A seven-year period of zero interest rates, which the Fed ended back in December with its first rate hike in nearly a decade, led to a feeling on Wall Street that stocks were the best place to park cash for investors looking for a decent return. That viewpoint launched the acronym T.I.N.A. , shorthand for “There Is No Alternative” to stocks. The bull run was also fueled by corporate America’s massive purchases of its own stock, a buyback boom that created a major source of fresh demand for stocks and made corporate earnings growth look better as profits were spread around fewer outstanding shares.

So where does the aging bull, which is either mature or old, depending on which Wall Street pro you talk to, go from here? Can it make another new all-time closing high and avoid a 20% top-to-bottom decline by the end of May and surpass the second longest-running  bull that ended back in August 1956, which lasted 85 and half months?

(One caveat: For this bull market to officially show seven years in the record books, it would have to make a new closing high. If not, and it drops 20% or more into a bear market, the official end of the bull market will be the current peak of May 21, 2015 – or just 6 years and two months old, notes Sam Stovall, U.S. equity strategist at S&P Global Market Intelligence. “Should a 20% stumble occur first, this birthday crown will be revoked like Jim Thorpe’s Olympic medals,” Stovall noted in a report. After Tuesday's 1.1% drop, the S&P 500 is currently 7.1% below its record high.)

The current bull, like NHL hockey legend Jaromir Jagr, who is still scoring goals at age 44, could continue to defy skeptics despite graying around its horns, argues Brian Belski, chief investment strategist at BMO Capital Markets.

“This is a stealth bull (that) no one (on Main Street) believes in,” Belski says. “Why is the bull market not over? Because stocks are slightly lower this year and were flat last year. This is the reset and respite that all bull markets have.”

U.S. companies, he adds, are flush with cash and “cash flow drives earnings.” What’s more, Belski says, the economy is improving despite the fact that many Main Street investors “believe a recession is around the corner” due to negative stories in the media. The presidential election, he adds, “is a bump in the road” for stocks.

The bears, of course, keep warning that the end of the bull market is near and that stocks will suffer a steep swoon amid a global economic downturn and the inability of the world’s central bankers to jumpstart growth around the world.

“Prominent bears, who were right in 2007, continue to pound the table against this bull, despite being wrong all these years," Stovall says.

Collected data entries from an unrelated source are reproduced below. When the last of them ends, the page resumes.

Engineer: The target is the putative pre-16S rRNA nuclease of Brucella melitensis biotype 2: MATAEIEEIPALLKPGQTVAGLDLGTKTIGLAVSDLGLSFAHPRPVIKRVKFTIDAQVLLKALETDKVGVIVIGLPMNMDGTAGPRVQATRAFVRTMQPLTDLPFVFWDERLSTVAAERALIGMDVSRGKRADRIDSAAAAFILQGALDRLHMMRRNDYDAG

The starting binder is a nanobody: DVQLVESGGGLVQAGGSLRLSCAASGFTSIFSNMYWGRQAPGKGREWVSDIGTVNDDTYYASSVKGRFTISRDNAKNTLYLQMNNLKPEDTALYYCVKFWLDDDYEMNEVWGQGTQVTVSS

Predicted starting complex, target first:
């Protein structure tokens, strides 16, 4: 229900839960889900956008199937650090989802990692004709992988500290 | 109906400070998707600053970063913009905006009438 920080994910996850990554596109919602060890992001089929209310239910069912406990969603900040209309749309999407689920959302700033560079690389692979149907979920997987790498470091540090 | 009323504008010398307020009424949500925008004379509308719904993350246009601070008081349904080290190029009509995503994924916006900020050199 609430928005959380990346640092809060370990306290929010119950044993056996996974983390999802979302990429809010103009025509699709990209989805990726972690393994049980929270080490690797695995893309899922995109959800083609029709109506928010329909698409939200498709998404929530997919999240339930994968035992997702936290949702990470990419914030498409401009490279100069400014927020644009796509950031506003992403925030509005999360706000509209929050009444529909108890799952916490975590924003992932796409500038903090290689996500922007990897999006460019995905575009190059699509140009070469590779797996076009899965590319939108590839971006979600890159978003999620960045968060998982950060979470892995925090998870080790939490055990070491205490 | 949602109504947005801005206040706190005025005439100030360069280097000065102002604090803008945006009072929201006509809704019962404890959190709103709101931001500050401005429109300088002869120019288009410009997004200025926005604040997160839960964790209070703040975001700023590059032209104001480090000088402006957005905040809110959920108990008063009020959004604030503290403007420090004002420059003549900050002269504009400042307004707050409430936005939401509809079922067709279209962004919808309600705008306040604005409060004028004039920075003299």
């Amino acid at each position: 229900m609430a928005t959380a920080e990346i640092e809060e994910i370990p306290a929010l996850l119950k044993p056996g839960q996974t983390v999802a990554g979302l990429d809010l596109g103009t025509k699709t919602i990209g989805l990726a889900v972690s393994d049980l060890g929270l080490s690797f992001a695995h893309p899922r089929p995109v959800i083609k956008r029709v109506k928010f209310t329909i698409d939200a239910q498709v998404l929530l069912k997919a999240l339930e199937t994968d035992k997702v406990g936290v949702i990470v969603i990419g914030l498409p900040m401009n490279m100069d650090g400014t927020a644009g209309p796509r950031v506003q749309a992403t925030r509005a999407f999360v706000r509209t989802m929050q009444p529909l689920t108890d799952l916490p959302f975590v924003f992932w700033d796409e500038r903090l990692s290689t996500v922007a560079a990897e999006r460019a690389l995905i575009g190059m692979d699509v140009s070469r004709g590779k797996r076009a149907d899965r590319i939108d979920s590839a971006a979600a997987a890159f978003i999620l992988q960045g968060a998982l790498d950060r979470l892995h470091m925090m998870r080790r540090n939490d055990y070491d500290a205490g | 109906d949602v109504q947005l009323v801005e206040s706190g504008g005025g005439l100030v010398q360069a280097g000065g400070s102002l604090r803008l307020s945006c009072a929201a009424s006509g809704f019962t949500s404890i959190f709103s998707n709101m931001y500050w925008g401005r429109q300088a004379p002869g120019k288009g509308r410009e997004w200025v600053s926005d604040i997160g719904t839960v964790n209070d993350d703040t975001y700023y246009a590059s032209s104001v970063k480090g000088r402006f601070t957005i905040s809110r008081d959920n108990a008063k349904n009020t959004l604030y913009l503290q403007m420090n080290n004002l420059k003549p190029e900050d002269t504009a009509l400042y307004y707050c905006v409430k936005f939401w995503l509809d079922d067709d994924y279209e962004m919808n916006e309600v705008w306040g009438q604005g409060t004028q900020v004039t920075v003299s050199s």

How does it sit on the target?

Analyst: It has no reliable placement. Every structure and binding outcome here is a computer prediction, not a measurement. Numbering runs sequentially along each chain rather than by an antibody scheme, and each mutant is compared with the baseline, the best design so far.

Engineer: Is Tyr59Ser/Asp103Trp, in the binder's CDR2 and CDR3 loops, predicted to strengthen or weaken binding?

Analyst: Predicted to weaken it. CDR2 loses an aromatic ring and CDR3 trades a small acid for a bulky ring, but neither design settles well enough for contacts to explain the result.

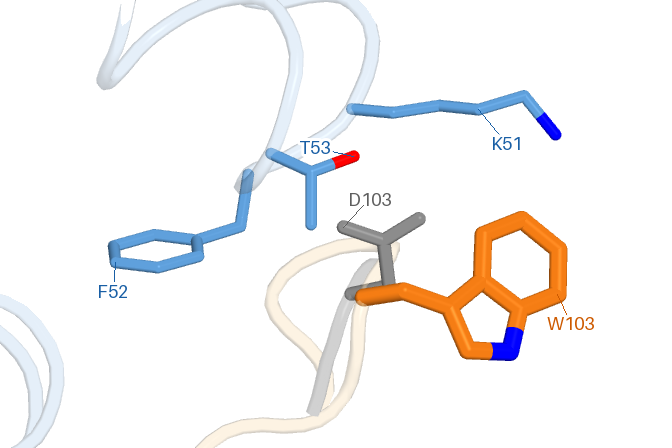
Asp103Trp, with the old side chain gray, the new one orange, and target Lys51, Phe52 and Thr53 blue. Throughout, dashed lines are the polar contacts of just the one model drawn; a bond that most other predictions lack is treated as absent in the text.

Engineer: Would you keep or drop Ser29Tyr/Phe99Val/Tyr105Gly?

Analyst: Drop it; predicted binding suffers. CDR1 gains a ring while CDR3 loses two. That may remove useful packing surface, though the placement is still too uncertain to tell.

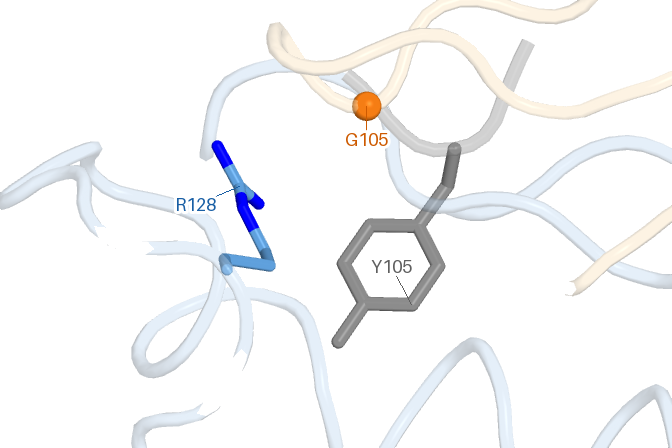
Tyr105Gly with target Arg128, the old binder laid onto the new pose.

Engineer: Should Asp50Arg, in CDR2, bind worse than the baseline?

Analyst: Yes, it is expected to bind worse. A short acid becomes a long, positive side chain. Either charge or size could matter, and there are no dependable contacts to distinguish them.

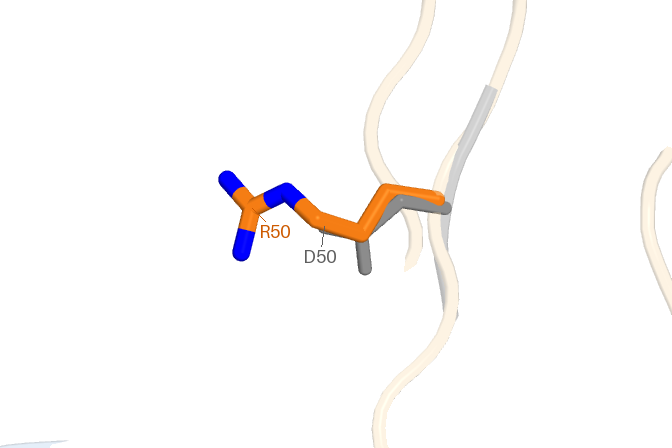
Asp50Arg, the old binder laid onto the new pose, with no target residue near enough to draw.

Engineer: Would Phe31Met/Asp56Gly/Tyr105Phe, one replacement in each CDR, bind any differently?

Sure, price-to-earnings ratios, a common valuation metric used by Wall Street, are high relative to long-term averages. But when low inflation and still-low interest rates are factored in, valuations don’t seem so inflated, he adds.

The risk, of course, is if the U.S. economy gets dragged into recession, a slip-up that will likely sound the death-knell for the bull market, Stovall warns.

“Yes, the bull's best days are probably behind us,” Stovall says. “However, even though this bull might not be able to sprint toward the setting sun, we think it has the strength to walk toward it.”